You wouldn’t expect this to be the main piece of advice given by the very people of Mechdyne Corporation – a company built first on a passion for technology. But this was the key take-away offered by Jeff Brum, a Technical Sales Consultant with the company.
Mechdyne, an international hardware and software company with a focus on integrating emerging technologies has always been a company of technology leaders. Being the first company to develop a commercially available CAVE (Cave Automated Virtual Environment) system, which was shortly followed by a rear projected curved screen, and then a re-configurable immersive room, you would think that loving the technology is the first thing they do every day.
However, that is a trap, Jeff shared. Working directly with clients, Jeff has seen the trials and pitfalls a love of technology in a commercial setting can cause. He even brought an example of what he deemed a cautionary tale: The Cubic Mouse – a beautiful 3 dimensional mouse that allows users to interact with visualizations in a three dimensional way. It’s compact, well designed, and functional. It was also, it turns out, not in demand.
“First ask: who is your audience?” Jeff suggested. “Who is going to use this technology? Are they collaborating? Are they a technical person? How do you make it useful? What are their objectives? What is the underlying reason they want to use the technology? What does your client want people to get from interacting with the technology? Most importantly, what problems are they facing?” These are all important questions you need to ask at the beginning of your ideation stage, Jeff shared.
Once you have a technical solution in mind, you must ask yourself: “So what?” Ultimately if you can’t answer why someone other than you would care beyond the first few minutes, then you’re probably wasting your time.
“You need to be able to be able to communicate a use case for the technology. Even if the technology is cool, unless it serves a specific purpose, and does it better, or cheaper than anything else available, it’s going to be a hard sell.” Jeff shared.
Another important consideration is multiple user objectives – your audience is usually dynamic, with different ages, technological expertise, and life experiences. These are all important aspects to keep in mind when considering potential solutions.

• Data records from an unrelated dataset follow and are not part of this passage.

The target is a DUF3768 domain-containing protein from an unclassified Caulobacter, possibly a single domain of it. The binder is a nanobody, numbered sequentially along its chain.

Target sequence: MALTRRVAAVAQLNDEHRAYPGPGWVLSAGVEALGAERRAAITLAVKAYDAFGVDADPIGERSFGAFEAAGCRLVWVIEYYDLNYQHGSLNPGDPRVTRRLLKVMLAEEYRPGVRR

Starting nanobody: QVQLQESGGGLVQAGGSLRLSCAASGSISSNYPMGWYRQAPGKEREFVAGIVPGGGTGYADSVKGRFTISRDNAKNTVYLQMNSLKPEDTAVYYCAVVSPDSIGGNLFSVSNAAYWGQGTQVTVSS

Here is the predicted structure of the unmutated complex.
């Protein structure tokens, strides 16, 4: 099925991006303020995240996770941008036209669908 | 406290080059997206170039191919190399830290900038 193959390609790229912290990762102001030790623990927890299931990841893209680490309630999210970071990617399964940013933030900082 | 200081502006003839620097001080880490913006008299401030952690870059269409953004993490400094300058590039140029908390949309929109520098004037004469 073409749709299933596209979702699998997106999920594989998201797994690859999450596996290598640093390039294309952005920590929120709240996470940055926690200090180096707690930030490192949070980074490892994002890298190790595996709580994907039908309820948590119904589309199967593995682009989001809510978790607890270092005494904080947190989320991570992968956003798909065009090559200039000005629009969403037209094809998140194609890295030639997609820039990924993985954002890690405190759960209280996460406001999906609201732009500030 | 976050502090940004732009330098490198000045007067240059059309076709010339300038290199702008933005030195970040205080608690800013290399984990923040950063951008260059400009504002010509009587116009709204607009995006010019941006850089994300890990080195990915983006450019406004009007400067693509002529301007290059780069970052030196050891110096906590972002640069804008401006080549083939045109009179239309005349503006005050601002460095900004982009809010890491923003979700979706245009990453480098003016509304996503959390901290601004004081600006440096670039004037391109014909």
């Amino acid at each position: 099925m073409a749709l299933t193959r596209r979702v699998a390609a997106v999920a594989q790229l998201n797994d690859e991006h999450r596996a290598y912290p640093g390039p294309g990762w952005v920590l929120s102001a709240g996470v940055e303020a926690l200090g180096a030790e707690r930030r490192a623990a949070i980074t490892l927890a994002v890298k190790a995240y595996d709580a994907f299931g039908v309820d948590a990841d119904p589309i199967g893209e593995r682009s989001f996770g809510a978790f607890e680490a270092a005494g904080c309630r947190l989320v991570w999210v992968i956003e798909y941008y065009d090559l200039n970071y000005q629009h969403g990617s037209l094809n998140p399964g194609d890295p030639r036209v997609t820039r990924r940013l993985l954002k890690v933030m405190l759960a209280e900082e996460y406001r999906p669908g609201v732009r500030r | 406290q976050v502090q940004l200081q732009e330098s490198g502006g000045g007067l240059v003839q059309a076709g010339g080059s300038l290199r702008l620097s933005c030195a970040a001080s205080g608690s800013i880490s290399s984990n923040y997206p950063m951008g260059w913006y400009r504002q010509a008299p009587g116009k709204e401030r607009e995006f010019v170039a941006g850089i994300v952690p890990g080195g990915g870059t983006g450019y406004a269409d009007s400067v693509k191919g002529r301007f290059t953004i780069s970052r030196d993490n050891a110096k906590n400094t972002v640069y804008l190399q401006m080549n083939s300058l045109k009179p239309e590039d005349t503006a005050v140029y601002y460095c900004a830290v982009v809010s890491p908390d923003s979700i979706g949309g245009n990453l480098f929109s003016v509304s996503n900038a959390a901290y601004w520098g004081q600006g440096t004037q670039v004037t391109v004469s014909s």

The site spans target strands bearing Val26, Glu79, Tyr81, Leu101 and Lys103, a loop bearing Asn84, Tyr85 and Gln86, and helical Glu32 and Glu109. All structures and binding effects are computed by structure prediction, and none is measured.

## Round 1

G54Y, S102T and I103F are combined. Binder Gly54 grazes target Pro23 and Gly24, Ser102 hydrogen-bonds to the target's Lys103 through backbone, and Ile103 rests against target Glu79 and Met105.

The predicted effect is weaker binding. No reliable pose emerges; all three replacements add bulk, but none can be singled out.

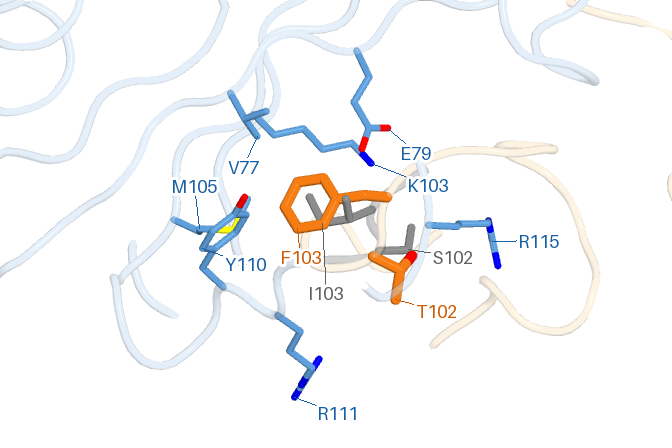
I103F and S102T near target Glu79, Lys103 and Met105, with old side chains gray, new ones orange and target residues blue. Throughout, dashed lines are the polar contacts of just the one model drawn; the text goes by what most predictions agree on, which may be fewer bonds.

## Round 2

One of the tools that Mechdyne uses to approach these problems is SPIN questions. These include Situation questions, Problem questions, Implication questions, and Need questions. Asking questions within this framework allows them to grasp the complexity of their client’s problem, and how best approach it. This forces them to move away from doing things just for the sake of doing it and focuses their attention on making sure that their business goals tie into their customer’s business goals.
Another question that businesses often fail to ask themselves is what is the opportunity cost, especially when experiencing problems. “Ask this question often and early,” Jeff suggested. “Businesses often fail to ask themselves if they are missing out on doing something better while they are working on this.”
When you make the client’s goals your own, you lower risk, and save time and money. That’s the value of blending your business goals with your customer’s goals.